PROBLEM TO SOLVE:
Lines in the data below that contain the word "expected" are to be copied.

AVAILABLE DATA:
══════

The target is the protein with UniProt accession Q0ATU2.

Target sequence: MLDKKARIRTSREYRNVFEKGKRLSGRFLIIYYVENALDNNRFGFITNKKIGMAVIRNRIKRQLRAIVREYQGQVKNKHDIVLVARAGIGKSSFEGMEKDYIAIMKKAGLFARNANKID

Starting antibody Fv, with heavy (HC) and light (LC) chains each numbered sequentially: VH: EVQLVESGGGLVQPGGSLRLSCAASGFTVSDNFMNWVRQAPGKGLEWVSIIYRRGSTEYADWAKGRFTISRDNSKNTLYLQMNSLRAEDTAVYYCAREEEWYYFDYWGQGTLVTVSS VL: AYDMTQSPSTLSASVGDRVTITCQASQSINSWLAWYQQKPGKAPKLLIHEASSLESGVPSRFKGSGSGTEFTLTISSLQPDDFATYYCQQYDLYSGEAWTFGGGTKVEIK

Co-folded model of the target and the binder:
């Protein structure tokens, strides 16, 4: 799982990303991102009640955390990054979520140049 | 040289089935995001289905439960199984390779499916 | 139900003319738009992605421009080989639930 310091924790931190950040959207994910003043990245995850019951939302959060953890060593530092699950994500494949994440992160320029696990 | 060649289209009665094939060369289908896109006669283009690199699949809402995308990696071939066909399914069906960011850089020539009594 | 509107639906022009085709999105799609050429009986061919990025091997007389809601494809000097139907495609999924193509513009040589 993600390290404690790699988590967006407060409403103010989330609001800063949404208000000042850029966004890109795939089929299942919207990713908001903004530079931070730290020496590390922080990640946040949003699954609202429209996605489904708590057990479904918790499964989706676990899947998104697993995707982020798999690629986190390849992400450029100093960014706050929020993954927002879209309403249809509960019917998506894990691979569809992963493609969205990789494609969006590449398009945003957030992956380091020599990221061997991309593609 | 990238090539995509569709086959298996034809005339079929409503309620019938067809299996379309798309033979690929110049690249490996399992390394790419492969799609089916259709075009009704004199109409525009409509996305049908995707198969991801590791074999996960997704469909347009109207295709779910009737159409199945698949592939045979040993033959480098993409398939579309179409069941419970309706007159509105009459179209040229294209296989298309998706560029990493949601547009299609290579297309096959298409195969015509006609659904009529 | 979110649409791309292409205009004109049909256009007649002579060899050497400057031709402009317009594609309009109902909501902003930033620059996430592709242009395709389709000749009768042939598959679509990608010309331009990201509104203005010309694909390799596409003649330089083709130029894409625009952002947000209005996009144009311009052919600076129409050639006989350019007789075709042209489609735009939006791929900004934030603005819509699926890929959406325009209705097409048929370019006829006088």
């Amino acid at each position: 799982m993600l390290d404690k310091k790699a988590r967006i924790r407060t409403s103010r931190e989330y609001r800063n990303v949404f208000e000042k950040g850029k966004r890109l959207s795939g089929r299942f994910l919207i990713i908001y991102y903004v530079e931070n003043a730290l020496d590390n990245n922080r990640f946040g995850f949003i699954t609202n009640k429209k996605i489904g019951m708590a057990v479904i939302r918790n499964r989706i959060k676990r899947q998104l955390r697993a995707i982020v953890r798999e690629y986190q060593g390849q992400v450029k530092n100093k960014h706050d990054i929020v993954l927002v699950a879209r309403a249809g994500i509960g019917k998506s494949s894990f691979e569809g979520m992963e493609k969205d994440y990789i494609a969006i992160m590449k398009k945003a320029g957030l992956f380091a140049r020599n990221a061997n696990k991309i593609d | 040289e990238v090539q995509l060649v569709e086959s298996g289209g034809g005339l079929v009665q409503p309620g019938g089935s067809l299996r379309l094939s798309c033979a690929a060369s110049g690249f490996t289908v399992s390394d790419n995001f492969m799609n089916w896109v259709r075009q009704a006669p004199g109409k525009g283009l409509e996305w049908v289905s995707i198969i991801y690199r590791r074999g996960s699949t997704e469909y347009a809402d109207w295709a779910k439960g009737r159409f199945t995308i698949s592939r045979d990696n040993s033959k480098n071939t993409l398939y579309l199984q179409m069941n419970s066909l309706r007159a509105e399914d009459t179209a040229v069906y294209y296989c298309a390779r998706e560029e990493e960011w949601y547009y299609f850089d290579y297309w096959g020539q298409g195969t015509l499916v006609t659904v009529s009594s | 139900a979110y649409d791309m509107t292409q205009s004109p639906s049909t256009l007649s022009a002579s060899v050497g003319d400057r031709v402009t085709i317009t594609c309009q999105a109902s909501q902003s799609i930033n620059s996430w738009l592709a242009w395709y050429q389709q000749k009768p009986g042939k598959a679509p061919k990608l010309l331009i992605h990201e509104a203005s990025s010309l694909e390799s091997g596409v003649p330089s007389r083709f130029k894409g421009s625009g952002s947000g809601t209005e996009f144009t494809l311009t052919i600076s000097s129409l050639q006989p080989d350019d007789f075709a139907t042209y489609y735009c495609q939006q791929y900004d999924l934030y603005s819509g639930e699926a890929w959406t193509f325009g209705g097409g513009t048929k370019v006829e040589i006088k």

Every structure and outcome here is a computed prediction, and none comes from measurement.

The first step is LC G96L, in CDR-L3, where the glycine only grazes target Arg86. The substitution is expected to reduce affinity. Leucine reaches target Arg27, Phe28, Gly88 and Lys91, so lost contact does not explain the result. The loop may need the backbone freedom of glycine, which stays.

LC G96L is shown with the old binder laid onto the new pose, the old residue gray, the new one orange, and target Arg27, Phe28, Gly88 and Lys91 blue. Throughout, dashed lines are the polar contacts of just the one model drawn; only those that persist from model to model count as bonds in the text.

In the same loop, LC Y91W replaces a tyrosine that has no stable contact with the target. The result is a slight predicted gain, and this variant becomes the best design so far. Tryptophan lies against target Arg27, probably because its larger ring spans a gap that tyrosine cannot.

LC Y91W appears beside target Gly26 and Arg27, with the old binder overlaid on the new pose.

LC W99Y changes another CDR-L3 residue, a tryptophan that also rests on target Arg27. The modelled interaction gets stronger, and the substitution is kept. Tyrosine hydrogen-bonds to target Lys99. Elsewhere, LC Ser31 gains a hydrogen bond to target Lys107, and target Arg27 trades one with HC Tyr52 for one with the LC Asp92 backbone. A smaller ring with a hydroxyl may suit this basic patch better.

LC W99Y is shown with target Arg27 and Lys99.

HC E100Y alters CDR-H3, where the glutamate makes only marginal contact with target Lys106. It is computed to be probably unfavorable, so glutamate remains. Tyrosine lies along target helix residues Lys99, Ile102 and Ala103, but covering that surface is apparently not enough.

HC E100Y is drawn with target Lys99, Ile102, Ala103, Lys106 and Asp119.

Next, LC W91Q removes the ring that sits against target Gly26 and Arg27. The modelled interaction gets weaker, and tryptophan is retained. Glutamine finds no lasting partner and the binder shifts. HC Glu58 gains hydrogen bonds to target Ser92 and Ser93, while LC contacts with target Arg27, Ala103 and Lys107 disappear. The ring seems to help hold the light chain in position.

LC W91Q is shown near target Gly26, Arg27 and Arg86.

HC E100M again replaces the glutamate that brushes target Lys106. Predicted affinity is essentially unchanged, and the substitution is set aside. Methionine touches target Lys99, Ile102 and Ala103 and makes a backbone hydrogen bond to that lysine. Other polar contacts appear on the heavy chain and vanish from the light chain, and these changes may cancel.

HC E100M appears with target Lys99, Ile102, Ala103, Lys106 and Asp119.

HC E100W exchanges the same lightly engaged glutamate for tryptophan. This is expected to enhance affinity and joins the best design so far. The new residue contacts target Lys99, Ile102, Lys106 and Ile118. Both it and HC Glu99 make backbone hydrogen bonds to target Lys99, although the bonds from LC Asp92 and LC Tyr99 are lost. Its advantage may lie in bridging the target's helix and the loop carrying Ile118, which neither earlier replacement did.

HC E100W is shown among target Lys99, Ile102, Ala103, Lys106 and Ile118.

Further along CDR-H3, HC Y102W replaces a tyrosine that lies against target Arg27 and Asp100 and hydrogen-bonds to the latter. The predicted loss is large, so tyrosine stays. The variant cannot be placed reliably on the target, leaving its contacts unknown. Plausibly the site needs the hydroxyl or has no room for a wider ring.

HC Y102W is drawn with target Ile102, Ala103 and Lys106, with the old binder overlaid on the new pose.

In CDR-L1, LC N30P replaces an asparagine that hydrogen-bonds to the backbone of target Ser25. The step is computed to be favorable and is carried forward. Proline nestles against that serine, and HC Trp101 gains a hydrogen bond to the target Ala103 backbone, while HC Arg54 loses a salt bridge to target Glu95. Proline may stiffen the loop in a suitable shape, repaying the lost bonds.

══════

YOUR SOLUTION:
The first step is LC G96L, in CDR-L3, where the glycine only grazes target Arg86. The substitution is expected to reduce affinity. Leucine reaches target Arg27, Phe28, Gly88 and Lys91, so lost contact does not explain the result. The loop may need the backbone freedom of glycine, which stays.
HC E100W exchanges the same lightly engaged glutamate for tryptophan. This is expected to enhance affinity and joins the best design so far. The new residue contacts target Lys99, Ile102, Lys106 and Ile118. Both it and HC Glu99 make backbone hydrogen bonds to target Lys99, although the bonds from LC Asp92 and LC Tyr99 are lost. Its advantage may lie in bridging the target's helix and the loop carrying Ile118, which neither earlier replacement did.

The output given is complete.